Return every line from the one with "W59N facing target T7, F94 and T96." through the one with "Is G31M+R54H at", inclusive, exactly as it appears below.

======== Available data ========

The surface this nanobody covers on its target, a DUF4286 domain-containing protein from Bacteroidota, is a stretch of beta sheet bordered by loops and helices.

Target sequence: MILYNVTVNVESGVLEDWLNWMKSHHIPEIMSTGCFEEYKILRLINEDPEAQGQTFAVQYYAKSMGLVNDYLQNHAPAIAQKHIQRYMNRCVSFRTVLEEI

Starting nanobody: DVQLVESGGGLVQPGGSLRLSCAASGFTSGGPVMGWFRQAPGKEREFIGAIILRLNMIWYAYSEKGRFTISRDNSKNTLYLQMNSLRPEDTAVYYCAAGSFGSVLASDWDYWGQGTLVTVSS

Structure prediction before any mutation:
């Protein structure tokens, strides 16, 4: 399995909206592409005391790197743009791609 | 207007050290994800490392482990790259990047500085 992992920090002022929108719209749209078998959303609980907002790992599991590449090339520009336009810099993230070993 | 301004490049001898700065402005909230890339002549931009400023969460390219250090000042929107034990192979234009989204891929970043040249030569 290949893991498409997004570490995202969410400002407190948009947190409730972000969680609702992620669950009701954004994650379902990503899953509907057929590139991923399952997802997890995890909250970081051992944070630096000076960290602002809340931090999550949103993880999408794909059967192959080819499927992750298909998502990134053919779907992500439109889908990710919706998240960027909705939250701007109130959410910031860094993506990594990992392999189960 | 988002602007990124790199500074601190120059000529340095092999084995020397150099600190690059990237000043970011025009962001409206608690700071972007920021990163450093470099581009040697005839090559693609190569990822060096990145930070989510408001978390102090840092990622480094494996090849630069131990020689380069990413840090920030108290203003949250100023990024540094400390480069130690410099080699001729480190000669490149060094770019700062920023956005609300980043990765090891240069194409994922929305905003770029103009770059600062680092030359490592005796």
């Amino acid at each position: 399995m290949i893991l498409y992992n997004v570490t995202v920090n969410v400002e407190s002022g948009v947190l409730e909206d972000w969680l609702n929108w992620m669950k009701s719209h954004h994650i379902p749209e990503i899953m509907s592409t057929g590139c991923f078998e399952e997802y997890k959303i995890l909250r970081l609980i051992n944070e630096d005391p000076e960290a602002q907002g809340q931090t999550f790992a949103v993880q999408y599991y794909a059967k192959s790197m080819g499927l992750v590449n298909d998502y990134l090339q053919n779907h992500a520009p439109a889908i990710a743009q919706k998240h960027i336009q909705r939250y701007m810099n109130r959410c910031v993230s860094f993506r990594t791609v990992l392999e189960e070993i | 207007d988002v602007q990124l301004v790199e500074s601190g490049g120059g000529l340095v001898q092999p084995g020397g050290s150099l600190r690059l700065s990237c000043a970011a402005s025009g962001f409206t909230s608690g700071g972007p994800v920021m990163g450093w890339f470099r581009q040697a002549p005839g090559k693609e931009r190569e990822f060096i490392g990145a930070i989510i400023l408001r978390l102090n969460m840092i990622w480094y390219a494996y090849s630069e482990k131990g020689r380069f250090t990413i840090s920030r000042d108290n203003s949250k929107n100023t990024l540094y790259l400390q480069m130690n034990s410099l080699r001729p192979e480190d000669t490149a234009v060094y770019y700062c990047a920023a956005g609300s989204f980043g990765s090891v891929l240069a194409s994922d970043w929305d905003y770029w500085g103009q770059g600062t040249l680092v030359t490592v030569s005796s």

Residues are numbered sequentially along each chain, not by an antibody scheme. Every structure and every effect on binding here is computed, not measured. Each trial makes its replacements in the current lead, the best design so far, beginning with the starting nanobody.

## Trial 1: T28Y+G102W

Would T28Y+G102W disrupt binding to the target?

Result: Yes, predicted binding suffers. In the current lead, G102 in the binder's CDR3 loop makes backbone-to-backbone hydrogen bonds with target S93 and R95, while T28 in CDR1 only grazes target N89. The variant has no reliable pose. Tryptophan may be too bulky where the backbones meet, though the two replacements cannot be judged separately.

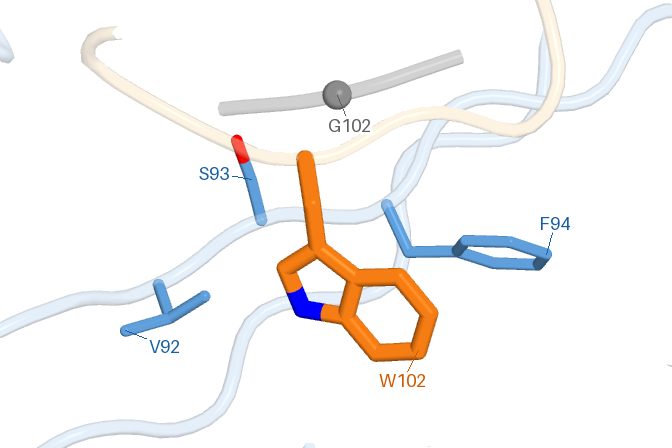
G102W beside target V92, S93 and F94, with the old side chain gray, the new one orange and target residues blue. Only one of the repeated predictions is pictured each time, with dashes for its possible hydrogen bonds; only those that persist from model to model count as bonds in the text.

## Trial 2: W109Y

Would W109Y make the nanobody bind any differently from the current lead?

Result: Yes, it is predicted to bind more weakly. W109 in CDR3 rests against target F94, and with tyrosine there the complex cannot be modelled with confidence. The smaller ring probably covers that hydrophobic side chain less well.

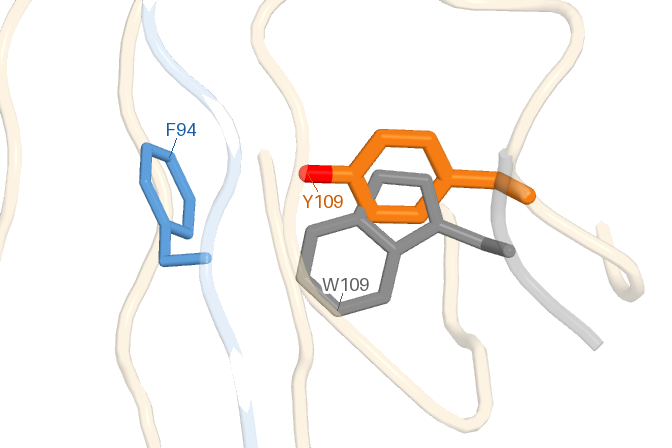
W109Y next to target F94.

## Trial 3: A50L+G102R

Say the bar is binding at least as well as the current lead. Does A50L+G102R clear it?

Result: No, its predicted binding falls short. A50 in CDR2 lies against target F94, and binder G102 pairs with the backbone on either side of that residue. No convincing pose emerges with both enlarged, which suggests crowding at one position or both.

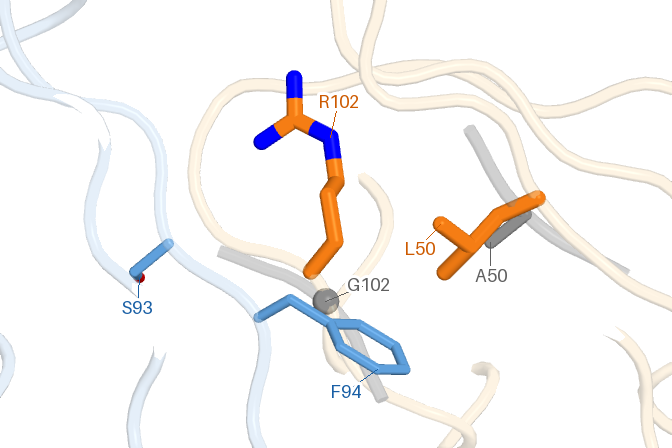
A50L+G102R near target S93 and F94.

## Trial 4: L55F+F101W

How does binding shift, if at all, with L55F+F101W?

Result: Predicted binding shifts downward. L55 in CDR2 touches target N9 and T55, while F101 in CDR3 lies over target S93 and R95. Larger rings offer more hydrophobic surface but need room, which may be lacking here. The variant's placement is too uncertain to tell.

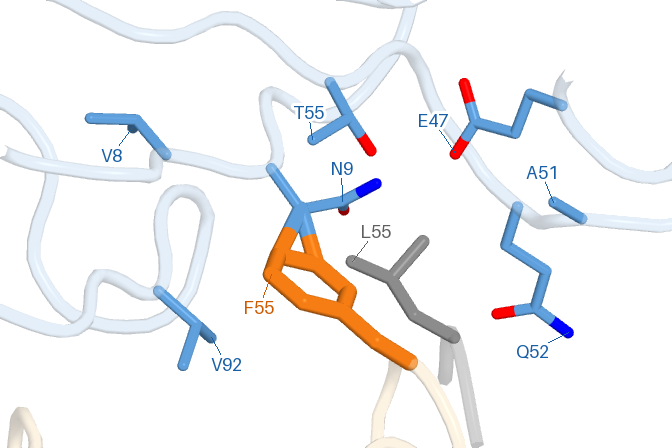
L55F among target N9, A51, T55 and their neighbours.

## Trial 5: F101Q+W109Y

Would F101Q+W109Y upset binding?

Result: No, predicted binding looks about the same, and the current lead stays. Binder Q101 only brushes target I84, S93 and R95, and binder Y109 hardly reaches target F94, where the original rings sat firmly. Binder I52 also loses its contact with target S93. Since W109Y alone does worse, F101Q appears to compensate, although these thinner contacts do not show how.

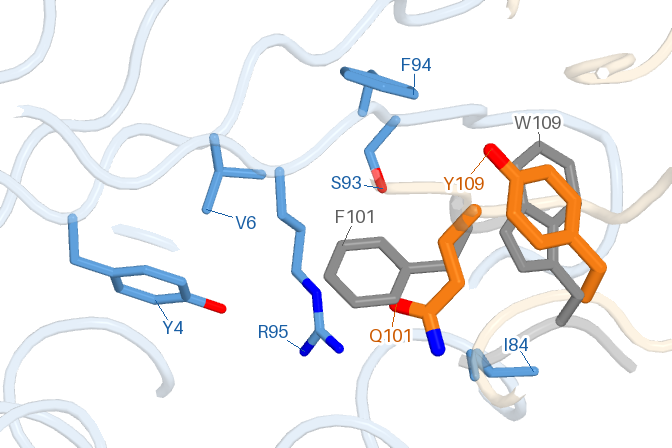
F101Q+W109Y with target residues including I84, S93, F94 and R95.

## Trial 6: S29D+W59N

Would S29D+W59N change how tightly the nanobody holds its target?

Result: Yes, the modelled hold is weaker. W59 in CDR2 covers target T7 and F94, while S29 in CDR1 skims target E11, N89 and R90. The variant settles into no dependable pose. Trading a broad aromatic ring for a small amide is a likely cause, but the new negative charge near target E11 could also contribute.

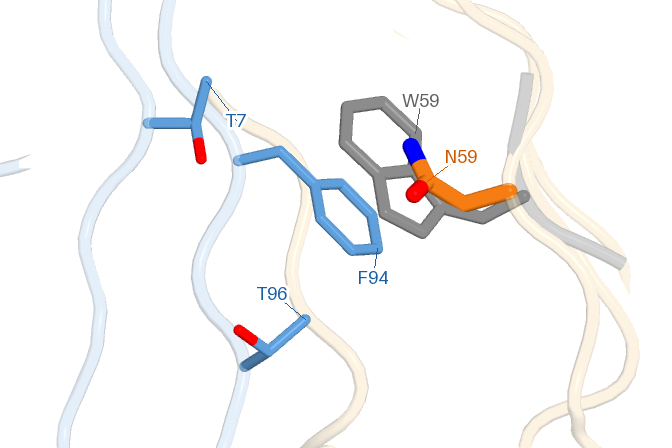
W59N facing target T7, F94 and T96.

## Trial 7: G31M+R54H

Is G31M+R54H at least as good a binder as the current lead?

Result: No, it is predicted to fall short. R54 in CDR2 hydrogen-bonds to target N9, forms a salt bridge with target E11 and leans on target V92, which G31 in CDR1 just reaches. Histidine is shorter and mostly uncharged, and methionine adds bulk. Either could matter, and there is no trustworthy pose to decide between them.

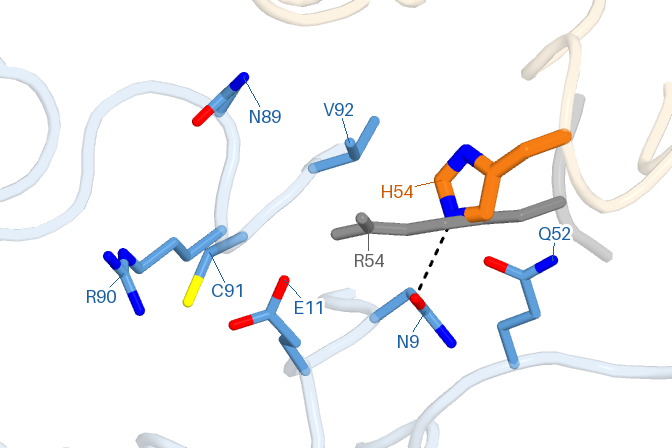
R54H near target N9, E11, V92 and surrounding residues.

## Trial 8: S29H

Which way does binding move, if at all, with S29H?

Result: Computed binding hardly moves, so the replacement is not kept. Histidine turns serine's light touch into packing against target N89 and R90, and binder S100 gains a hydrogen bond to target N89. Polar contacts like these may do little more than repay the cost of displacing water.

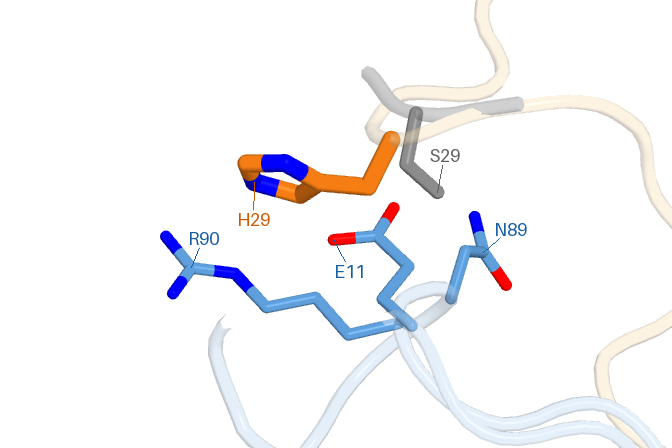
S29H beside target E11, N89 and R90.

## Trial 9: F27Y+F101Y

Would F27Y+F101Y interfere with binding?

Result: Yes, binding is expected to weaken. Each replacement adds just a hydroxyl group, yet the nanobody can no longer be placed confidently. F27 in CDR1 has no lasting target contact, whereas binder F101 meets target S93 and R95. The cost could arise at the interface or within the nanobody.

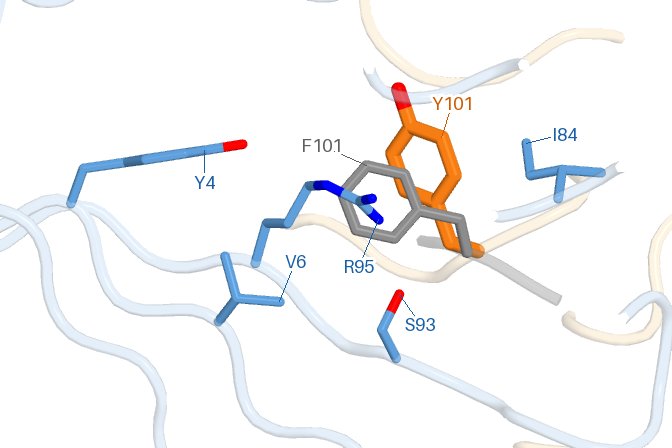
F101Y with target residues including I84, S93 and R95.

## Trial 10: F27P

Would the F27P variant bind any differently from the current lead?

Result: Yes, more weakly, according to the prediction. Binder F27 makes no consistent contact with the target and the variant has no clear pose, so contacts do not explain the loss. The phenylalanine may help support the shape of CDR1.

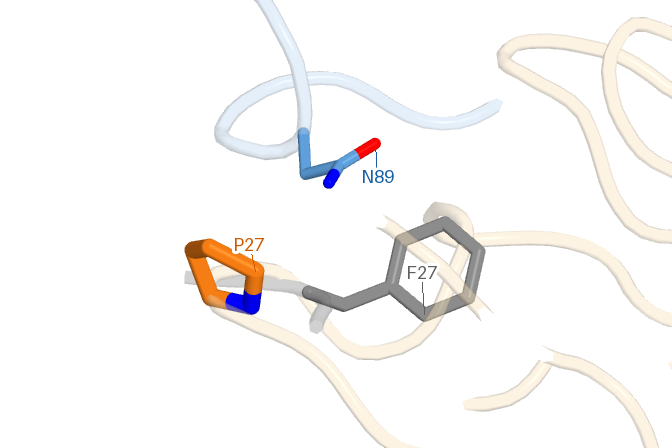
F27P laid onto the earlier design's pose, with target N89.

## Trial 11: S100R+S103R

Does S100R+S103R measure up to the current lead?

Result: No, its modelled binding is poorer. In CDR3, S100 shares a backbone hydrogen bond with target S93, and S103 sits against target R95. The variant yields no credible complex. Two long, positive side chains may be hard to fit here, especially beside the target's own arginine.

========

Written response –
W59N facing target T7, F94 and T96.

## Trial 7: G31M+R54H

Is G31M+R54H at least as good a binder as the current lead?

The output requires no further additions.